As the following chart shows, the BJP won 303 out of 550 parliamentary seats in India’s Lok Sabha general elections in 2019 and 282 out of 543 parliamentary seats five years before (52 and 56 percent, respectively). In 2024, the BJP was projected to win as many as 399 seats, but fell short majorly.
Opposition parties also banded together in 2024, led by the Indian National Congress, to form a 26-member alliance, named the Indian National Developmental Inclusive Alliance (INDIA), which achieved 234 seats.
Critics decry the BJP as Hindu nationalists and fear that India will become further divided, accusing the incumbent government of having enabled the persecution of minorities, particularly Muslims, under their rule. Supporters meanwhile praise Modi for securing India’s place as a major global economic power.
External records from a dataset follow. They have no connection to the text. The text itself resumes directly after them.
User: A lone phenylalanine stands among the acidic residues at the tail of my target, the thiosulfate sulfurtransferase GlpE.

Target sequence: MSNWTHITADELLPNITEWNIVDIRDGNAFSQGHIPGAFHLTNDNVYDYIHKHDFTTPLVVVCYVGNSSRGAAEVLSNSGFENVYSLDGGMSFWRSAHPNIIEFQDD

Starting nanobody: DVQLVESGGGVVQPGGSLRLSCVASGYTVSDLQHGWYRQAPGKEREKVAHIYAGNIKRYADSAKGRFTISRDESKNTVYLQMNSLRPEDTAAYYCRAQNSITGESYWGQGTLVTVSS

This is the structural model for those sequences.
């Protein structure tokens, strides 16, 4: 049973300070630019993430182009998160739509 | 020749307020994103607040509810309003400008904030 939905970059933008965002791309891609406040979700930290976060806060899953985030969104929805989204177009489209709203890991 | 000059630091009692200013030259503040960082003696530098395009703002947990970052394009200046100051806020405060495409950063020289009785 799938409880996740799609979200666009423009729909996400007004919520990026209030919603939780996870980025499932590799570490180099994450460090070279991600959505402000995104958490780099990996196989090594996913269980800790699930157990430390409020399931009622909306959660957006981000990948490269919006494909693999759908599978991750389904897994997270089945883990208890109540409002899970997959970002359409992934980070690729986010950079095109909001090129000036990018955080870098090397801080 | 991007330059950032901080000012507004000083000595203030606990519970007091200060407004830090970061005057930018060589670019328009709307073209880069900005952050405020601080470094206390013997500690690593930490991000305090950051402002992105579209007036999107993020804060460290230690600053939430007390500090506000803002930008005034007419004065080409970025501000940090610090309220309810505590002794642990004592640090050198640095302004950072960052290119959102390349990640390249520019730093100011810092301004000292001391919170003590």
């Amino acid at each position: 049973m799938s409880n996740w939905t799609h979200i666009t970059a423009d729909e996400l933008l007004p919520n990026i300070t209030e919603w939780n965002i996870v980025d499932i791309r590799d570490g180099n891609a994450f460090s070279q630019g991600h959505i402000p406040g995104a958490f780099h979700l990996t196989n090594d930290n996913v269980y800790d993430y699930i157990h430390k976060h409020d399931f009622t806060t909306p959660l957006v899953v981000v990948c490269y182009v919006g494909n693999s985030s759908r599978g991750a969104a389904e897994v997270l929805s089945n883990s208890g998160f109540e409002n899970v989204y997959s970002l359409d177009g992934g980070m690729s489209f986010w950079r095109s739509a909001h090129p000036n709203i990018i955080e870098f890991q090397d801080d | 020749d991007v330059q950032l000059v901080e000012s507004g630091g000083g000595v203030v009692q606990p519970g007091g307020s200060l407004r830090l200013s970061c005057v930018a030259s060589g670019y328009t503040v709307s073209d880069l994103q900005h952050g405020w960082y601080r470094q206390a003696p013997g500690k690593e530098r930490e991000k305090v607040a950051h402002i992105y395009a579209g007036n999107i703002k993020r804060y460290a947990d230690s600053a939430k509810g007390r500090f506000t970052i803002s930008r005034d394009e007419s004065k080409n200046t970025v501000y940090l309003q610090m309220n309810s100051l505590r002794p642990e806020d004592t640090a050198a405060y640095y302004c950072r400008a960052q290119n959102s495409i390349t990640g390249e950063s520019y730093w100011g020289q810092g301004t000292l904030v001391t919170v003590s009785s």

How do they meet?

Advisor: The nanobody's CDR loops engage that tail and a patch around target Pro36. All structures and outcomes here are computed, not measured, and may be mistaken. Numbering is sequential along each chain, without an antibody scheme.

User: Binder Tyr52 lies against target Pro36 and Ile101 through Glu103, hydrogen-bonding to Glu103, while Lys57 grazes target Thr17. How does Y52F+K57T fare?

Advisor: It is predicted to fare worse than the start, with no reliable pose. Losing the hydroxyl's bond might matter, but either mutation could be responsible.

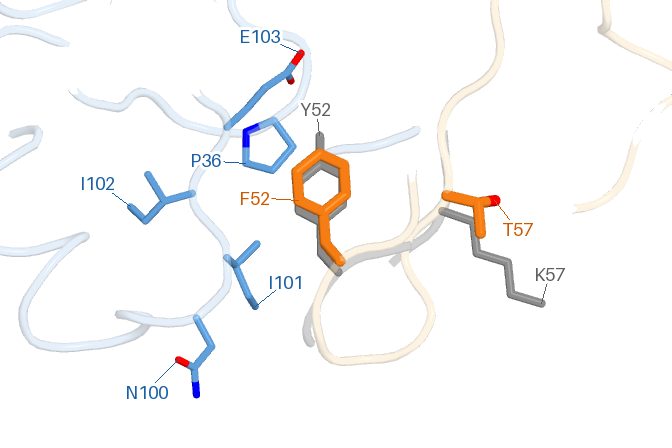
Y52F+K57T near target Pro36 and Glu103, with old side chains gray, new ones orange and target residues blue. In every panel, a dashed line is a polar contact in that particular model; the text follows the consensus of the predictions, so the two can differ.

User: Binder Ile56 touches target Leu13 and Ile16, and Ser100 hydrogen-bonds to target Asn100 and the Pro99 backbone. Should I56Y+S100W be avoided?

The rise of the BJP as India’s majority party was an unlikely one. Its predecessor, the right-wing Bharatiya Jana Sangh (BJS) party, gained only marginal support and joined the Janata Party (People’s Party), which won the 1977 elections as a catch-all union opposing the declaration of a state of emergency in the country. After the Janata Party dissolved in 1980, the party was recreated as the BJP and started from the bottom again, gaining followers emphasizing Hindu national pride and hardline politics.